To ensure reliable experimental results, the parameters for two different algorithms were set to identical values. The population size was set at 200, with a crossover rate of 0.3 and a mutation rate of 0.1. Geometric constraints, sequence constraints, number of direction changes, number of tool replacements, stable connection relationships, and reference part conditions were all uniformly applied, and the same fitness function evaluation strategy was used. The GA employed a tournament selection method, with experiments conducted over 300 and 600 generations.
For a set number of 300 generations, the GA was executed ten times, with the highest fitness value recorded at 0.1157. The results, as shown in Table 3. Figure 4 selects one of the convergence graphs for observation. indicate that the GA frequently became trapped in local optima, suggesting its inadequacy for addressing the assembly challenges of large cruise ship modular cabins. This necessitates further improvements to the algorithm.
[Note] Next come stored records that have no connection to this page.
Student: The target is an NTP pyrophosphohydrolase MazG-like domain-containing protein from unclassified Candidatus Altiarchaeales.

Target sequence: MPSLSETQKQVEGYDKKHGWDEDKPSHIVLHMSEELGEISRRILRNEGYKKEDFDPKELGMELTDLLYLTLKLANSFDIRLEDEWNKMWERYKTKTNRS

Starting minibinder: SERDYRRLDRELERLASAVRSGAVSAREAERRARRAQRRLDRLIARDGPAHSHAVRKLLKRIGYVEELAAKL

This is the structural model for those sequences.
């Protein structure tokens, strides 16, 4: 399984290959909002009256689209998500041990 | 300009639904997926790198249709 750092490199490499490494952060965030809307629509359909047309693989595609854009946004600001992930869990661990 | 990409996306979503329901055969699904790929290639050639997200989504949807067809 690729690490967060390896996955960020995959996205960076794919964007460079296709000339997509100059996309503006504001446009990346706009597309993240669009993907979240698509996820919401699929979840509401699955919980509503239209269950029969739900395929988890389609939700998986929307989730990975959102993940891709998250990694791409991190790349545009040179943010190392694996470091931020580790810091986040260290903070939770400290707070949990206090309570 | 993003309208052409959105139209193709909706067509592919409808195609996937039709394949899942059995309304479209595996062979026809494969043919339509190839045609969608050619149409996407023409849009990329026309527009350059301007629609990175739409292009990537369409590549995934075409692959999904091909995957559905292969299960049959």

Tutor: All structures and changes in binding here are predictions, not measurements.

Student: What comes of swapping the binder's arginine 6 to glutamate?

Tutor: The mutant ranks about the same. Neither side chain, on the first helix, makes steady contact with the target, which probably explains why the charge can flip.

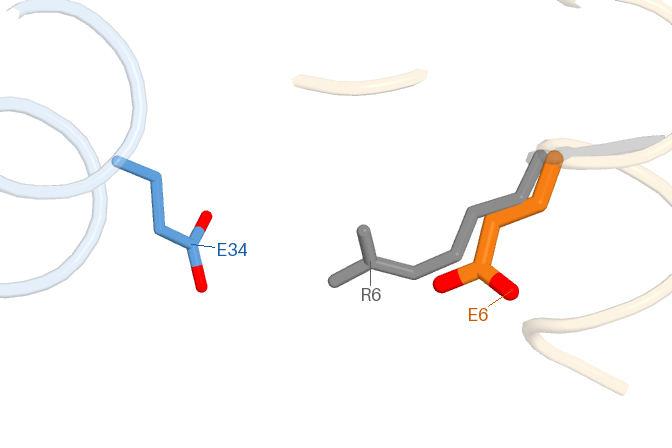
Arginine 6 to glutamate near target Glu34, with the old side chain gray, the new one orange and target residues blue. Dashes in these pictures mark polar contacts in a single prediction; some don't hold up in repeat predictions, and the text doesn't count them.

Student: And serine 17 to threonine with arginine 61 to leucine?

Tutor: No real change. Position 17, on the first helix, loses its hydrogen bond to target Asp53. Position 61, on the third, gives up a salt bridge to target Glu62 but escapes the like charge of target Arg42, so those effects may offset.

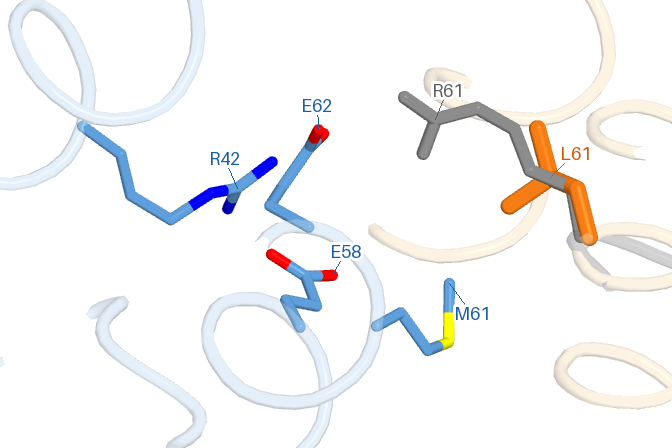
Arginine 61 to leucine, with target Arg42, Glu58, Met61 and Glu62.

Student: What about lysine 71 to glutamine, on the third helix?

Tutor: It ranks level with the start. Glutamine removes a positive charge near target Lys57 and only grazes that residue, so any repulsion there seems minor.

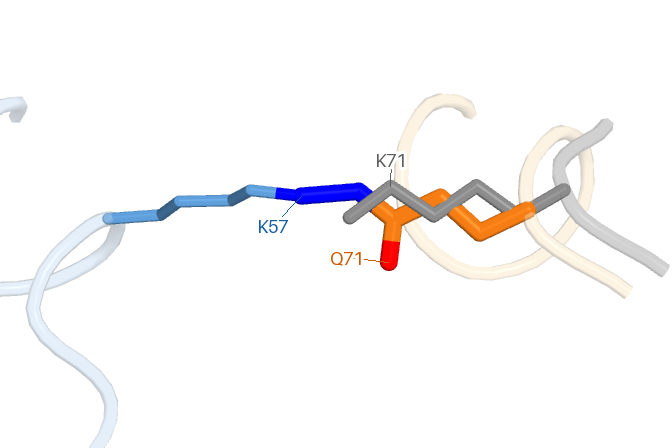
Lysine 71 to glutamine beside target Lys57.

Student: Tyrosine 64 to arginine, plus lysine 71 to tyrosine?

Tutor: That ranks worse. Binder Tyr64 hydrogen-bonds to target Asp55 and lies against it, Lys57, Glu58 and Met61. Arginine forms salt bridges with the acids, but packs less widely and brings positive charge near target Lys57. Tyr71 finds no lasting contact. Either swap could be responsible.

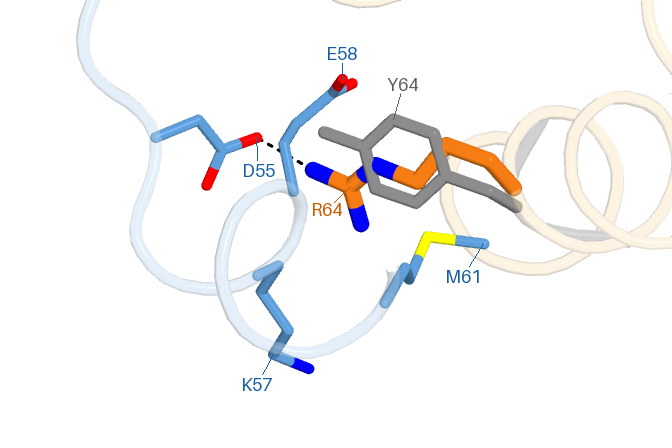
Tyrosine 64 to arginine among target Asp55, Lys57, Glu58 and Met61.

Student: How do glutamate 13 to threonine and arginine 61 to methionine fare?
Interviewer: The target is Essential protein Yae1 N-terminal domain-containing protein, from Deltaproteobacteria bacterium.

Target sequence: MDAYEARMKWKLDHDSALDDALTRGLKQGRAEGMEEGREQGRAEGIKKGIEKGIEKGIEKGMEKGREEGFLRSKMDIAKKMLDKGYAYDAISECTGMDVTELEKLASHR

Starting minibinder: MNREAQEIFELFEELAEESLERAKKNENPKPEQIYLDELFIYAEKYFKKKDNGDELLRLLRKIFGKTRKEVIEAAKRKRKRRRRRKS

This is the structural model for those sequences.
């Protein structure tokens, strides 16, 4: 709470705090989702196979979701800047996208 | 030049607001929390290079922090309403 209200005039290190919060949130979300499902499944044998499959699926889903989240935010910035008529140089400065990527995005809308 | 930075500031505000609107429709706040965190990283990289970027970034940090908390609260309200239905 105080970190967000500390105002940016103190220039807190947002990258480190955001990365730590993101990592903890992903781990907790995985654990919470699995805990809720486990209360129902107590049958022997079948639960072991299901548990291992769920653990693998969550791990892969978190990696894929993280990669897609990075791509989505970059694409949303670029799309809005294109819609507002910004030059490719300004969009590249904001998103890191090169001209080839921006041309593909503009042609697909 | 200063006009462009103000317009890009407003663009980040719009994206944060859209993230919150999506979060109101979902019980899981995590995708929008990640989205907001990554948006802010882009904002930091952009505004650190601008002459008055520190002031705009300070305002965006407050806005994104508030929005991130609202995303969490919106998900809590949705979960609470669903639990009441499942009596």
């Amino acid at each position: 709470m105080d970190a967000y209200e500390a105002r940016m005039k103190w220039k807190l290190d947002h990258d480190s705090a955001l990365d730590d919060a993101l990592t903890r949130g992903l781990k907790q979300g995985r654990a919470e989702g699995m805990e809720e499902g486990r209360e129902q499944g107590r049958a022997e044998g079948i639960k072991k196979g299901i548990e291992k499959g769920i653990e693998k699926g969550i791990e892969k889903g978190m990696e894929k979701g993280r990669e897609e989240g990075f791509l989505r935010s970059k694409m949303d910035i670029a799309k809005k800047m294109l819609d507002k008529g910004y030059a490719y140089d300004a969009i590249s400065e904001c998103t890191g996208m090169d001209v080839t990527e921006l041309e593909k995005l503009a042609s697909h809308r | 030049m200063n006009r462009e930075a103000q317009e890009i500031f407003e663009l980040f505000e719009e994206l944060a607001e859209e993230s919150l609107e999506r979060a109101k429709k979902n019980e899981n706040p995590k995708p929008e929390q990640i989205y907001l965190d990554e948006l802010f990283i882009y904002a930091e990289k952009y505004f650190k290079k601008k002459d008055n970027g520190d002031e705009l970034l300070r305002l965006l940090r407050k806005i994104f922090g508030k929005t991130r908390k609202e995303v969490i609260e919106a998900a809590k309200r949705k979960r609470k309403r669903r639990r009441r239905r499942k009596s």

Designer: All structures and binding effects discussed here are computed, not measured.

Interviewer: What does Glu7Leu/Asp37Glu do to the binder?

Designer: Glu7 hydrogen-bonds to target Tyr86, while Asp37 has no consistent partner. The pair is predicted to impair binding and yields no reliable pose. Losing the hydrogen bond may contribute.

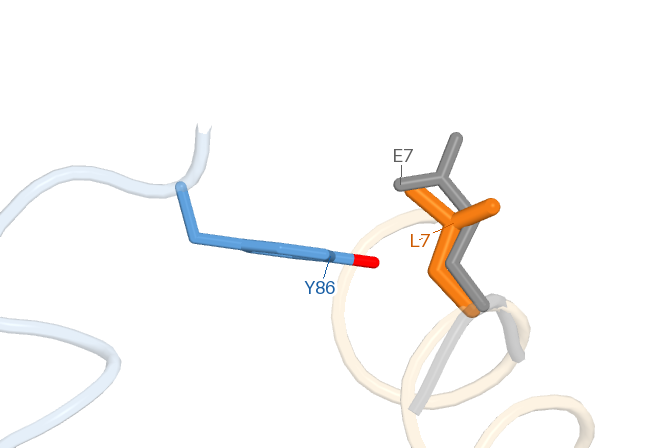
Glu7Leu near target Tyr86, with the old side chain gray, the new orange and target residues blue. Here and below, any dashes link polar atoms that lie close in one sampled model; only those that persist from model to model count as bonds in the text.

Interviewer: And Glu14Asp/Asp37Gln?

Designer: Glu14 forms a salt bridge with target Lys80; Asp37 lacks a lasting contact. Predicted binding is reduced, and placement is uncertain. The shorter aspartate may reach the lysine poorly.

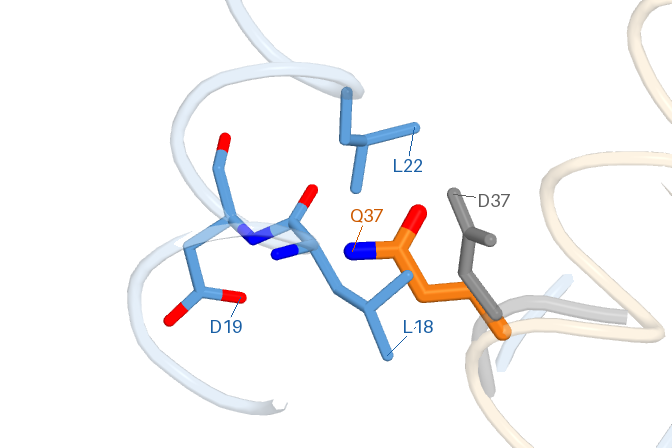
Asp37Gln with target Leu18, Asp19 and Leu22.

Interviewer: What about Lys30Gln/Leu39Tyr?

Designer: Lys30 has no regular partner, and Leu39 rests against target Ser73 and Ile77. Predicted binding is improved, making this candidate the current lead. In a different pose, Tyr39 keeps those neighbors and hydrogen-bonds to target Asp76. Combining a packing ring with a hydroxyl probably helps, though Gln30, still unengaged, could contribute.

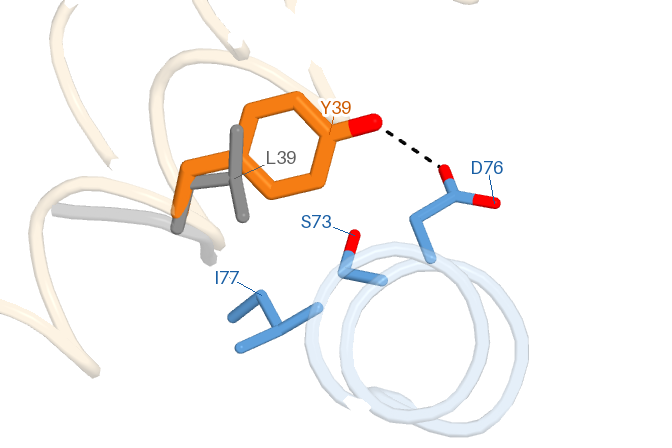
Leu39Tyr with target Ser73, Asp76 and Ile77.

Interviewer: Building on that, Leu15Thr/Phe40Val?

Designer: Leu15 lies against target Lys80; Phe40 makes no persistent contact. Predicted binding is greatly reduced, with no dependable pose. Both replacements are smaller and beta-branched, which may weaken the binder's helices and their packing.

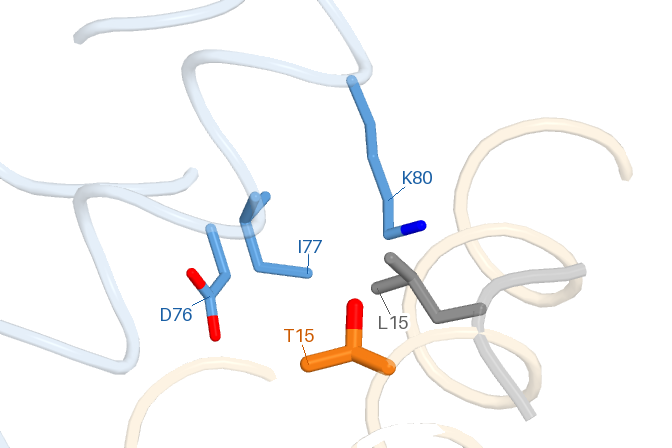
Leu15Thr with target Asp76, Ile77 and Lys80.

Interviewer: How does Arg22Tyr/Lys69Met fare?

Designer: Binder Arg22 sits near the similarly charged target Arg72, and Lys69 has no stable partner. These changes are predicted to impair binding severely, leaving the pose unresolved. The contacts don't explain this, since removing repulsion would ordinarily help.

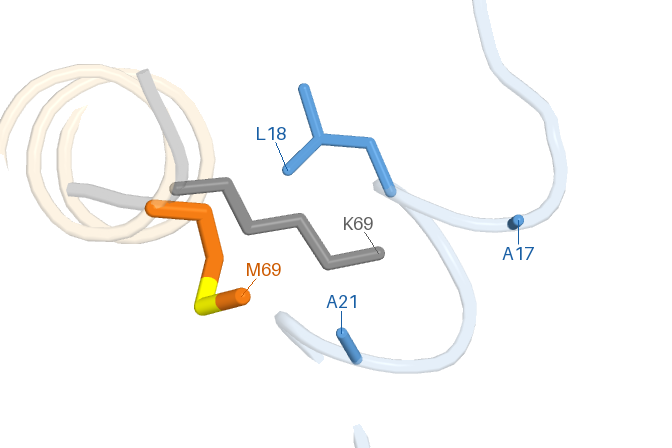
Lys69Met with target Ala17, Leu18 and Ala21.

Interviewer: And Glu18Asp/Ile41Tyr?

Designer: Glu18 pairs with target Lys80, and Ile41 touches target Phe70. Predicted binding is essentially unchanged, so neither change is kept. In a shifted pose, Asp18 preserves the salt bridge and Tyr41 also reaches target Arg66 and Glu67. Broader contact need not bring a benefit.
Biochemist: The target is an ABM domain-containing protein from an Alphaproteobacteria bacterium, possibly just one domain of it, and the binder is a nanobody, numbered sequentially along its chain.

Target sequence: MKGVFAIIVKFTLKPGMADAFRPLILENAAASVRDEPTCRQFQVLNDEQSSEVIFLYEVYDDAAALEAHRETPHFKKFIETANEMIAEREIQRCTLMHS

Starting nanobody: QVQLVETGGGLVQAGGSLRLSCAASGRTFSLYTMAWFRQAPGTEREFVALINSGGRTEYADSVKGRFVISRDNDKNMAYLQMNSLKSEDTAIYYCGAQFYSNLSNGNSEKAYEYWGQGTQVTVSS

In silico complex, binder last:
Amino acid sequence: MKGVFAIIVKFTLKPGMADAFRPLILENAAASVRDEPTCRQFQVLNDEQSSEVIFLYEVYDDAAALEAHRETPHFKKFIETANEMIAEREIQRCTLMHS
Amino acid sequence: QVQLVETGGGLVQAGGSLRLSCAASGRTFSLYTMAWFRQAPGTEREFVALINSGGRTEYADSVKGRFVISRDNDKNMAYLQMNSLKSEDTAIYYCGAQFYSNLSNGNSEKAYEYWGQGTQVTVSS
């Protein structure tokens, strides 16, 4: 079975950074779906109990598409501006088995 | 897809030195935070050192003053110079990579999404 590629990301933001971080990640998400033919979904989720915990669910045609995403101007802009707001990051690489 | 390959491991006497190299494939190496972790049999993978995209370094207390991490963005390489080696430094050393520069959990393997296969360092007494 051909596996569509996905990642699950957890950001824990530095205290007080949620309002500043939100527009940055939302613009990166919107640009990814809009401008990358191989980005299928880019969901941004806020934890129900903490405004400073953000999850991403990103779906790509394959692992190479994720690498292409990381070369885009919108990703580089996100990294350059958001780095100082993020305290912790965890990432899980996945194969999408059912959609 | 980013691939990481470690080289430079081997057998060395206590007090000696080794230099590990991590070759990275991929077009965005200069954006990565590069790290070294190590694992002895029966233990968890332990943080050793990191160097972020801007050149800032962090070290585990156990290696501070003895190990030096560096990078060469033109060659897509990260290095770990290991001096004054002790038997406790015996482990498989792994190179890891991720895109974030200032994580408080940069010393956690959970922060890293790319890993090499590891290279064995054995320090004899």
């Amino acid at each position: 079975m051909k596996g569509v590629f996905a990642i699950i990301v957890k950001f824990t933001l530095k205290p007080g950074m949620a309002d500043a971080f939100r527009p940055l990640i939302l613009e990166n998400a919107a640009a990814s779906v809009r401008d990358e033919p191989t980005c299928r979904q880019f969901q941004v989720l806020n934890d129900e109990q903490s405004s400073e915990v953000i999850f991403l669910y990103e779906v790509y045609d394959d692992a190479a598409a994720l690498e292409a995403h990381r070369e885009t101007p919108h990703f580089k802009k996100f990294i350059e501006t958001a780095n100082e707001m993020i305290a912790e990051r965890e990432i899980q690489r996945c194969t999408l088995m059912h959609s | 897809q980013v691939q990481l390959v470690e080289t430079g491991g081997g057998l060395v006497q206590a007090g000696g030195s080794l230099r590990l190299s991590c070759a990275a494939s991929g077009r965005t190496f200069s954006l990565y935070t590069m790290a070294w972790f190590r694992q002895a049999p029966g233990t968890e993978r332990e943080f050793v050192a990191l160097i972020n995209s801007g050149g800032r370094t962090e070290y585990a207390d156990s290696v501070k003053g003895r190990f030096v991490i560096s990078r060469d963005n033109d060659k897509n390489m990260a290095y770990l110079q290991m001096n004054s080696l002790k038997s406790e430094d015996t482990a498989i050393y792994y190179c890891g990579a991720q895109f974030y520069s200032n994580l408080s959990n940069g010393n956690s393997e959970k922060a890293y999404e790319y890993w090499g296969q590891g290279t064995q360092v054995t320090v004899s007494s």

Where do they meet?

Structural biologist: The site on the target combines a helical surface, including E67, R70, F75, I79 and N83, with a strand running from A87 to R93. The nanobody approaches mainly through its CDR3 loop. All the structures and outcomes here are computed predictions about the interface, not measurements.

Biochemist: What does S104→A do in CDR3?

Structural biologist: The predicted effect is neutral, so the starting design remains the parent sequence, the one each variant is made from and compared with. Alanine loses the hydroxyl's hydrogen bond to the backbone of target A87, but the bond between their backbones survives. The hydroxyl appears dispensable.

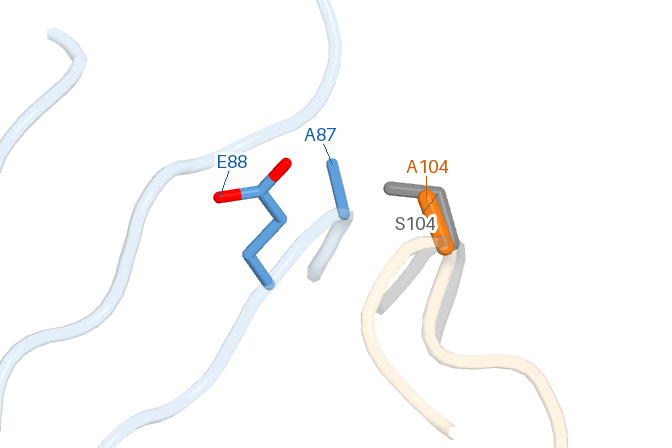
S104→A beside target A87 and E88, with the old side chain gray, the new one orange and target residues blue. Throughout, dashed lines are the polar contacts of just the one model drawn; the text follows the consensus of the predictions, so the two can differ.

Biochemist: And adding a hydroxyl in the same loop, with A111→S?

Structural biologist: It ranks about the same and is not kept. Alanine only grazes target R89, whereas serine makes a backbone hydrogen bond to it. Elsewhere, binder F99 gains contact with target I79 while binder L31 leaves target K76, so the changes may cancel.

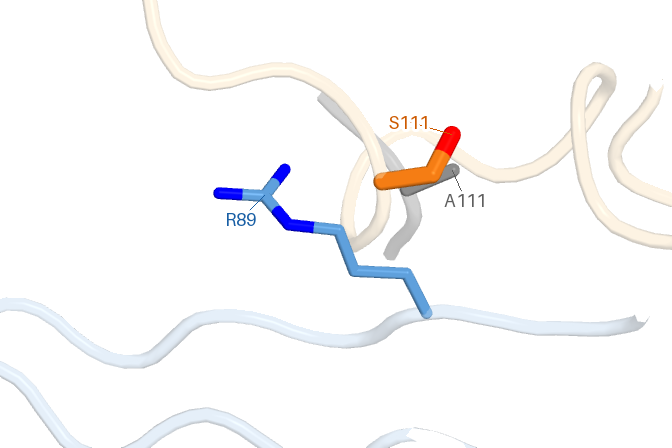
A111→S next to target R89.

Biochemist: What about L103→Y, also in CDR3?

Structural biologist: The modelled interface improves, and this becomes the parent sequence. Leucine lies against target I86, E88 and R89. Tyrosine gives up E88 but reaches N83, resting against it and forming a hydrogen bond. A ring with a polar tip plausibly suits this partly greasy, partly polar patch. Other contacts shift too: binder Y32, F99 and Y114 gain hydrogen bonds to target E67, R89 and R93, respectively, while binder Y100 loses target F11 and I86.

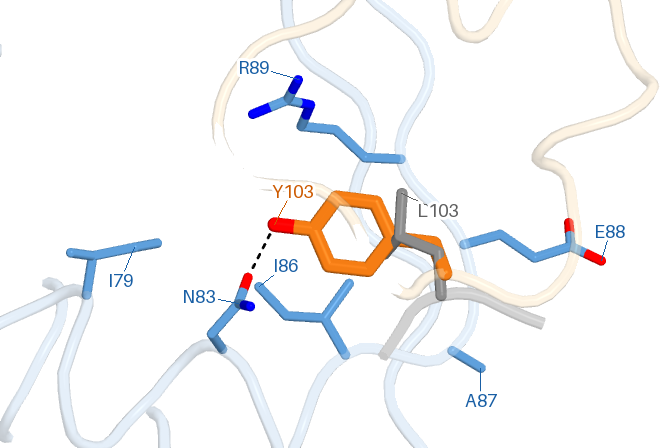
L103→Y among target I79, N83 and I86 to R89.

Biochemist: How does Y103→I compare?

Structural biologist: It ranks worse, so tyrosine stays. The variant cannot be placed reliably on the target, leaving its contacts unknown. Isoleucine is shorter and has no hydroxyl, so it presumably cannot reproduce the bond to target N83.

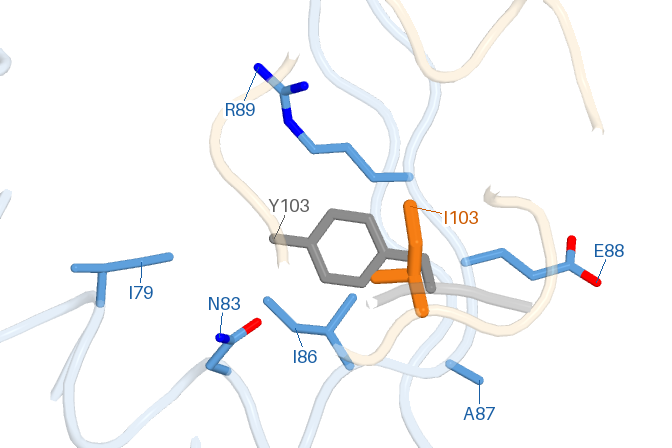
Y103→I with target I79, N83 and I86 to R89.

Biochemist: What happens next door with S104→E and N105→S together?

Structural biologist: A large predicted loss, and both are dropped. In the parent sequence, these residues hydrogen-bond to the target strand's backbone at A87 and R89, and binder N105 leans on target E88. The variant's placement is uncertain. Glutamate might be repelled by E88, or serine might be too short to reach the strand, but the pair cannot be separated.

A single execution of the GGCA yielded ten unique optimal solutions, as shown in Table 4. Figure 5, which illustrates the convergence plot of the algorithm, demonstrates that GGCA converges to the optimal value in fewer than 20 generations, exhibiting rapid convergence, high efficiency, and a reduced propensity for entrapment in local optima. Figure 6 compares the fitness function value changes across ten runs of the GA with a single run of GGCA. GA achieved optimal results in only four out of ten trials, with the remaining six trials resulting in local optima. In contrast, a single run of GGCA produced ten unique optimal solutions. Both in terms of convergence speed and the number of optimal solutions obtained, GGCA significantly outperforms GA.
When the iteration count was set to 600, ten runs using GA achieved a highest fitness function value of 0.1157, as outlined in Table 5. Among these ten runs, only three successfully identified the optimal assembly sequences, while the remainder became stuck in local optima. Figure 7, which selects one of these convergence plots for examination, clearly shows the algorithm’s entrapment in a local optimum. This suggests that GA is still inadequate for addressing the assembly sequence planning of modular cabin units in large cruise ships when run for 600 iterations.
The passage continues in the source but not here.